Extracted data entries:
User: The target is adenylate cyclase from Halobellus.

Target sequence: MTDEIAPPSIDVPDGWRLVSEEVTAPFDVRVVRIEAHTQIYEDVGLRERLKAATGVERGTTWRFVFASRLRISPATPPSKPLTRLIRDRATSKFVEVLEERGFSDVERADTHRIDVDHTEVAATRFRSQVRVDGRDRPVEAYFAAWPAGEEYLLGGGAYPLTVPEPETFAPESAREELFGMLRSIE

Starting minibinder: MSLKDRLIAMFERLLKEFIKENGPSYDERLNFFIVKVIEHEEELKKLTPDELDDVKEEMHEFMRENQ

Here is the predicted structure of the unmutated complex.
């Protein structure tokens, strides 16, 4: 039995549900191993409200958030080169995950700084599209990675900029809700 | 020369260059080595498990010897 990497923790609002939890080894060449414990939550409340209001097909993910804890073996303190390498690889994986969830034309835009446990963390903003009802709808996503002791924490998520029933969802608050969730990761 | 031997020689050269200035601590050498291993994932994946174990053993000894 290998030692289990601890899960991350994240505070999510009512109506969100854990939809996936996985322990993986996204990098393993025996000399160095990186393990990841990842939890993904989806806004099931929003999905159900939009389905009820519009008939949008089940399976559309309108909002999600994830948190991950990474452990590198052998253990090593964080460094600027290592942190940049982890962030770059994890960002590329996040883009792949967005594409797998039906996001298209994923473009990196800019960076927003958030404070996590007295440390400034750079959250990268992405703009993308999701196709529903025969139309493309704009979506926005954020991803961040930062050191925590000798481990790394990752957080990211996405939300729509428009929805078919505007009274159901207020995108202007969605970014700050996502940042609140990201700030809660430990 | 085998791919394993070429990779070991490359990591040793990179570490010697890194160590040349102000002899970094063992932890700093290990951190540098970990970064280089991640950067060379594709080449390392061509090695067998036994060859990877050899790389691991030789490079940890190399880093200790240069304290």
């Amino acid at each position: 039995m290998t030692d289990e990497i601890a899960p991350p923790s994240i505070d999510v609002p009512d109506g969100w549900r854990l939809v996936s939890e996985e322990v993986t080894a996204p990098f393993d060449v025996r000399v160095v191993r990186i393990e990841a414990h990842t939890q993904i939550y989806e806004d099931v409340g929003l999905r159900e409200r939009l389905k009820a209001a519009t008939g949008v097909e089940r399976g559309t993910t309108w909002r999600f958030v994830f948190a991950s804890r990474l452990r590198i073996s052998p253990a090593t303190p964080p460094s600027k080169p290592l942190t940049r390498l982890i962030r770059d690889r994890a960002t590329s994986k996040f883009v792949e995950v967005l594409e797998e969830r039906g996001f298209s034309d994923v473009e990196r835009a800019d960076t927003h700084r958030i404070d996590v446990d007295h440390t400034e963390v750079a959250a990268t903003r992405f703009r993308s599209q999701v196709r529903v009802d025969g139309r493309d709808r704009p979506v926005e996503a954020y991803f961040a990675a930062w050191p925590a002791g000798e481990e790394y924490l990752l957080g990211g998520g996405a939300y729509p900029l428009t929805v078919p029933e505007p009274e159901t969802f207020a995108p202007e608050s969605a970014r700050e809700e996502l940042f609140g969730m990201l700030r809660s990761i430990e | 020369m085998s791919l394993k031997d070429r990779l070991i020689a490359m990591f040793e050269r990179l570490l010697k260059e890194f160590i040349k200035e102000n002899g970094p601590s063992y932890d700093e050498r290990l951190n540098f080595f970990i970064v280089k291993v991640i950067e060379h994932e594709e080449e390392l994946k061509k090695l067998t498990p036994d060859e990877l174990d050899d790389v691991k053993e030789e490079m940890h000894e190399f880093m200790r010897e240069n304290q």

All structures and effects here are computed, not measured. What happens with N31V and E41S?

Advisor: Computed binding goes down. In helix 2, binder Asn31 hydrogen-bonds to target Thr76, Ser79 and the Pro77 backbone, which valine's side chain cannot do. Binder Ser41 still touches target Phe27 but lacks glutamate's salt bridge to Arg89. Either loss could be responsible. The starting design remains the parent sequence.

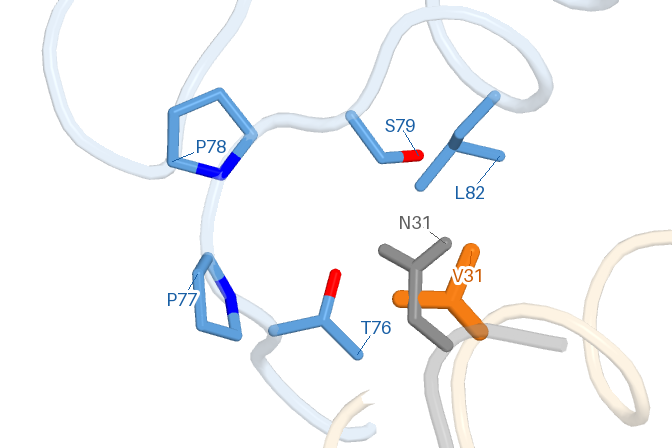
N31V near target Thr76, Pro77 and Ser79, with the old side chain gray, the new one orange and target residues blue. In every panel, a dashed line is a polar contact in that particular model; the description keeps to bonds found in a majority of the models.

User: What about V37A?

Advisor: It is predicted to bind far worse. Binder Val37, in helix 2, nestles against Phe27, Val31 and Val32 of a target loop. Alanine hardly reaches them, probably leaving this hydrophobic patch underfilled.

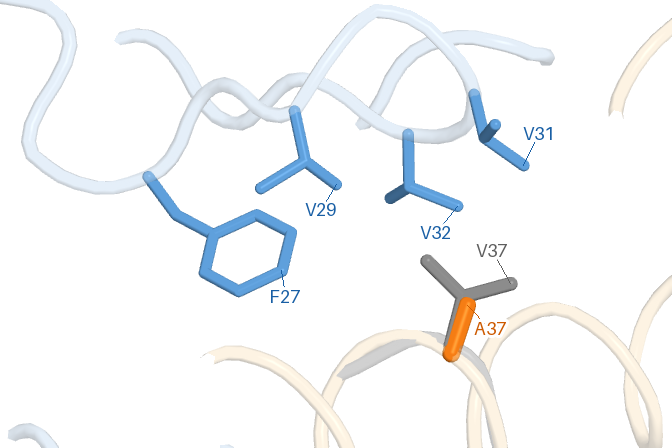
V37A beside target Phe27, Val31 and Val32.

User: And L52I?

EXERCISE PROMPT: The answer is the line with "V37A beside target Phe27, Val31 and Val32." plus every line after it, printed exactly as they appear above.

PROBLEM SOLUTION:
V37A beside target Phe27, Val31 and Val32.

User: And L52I?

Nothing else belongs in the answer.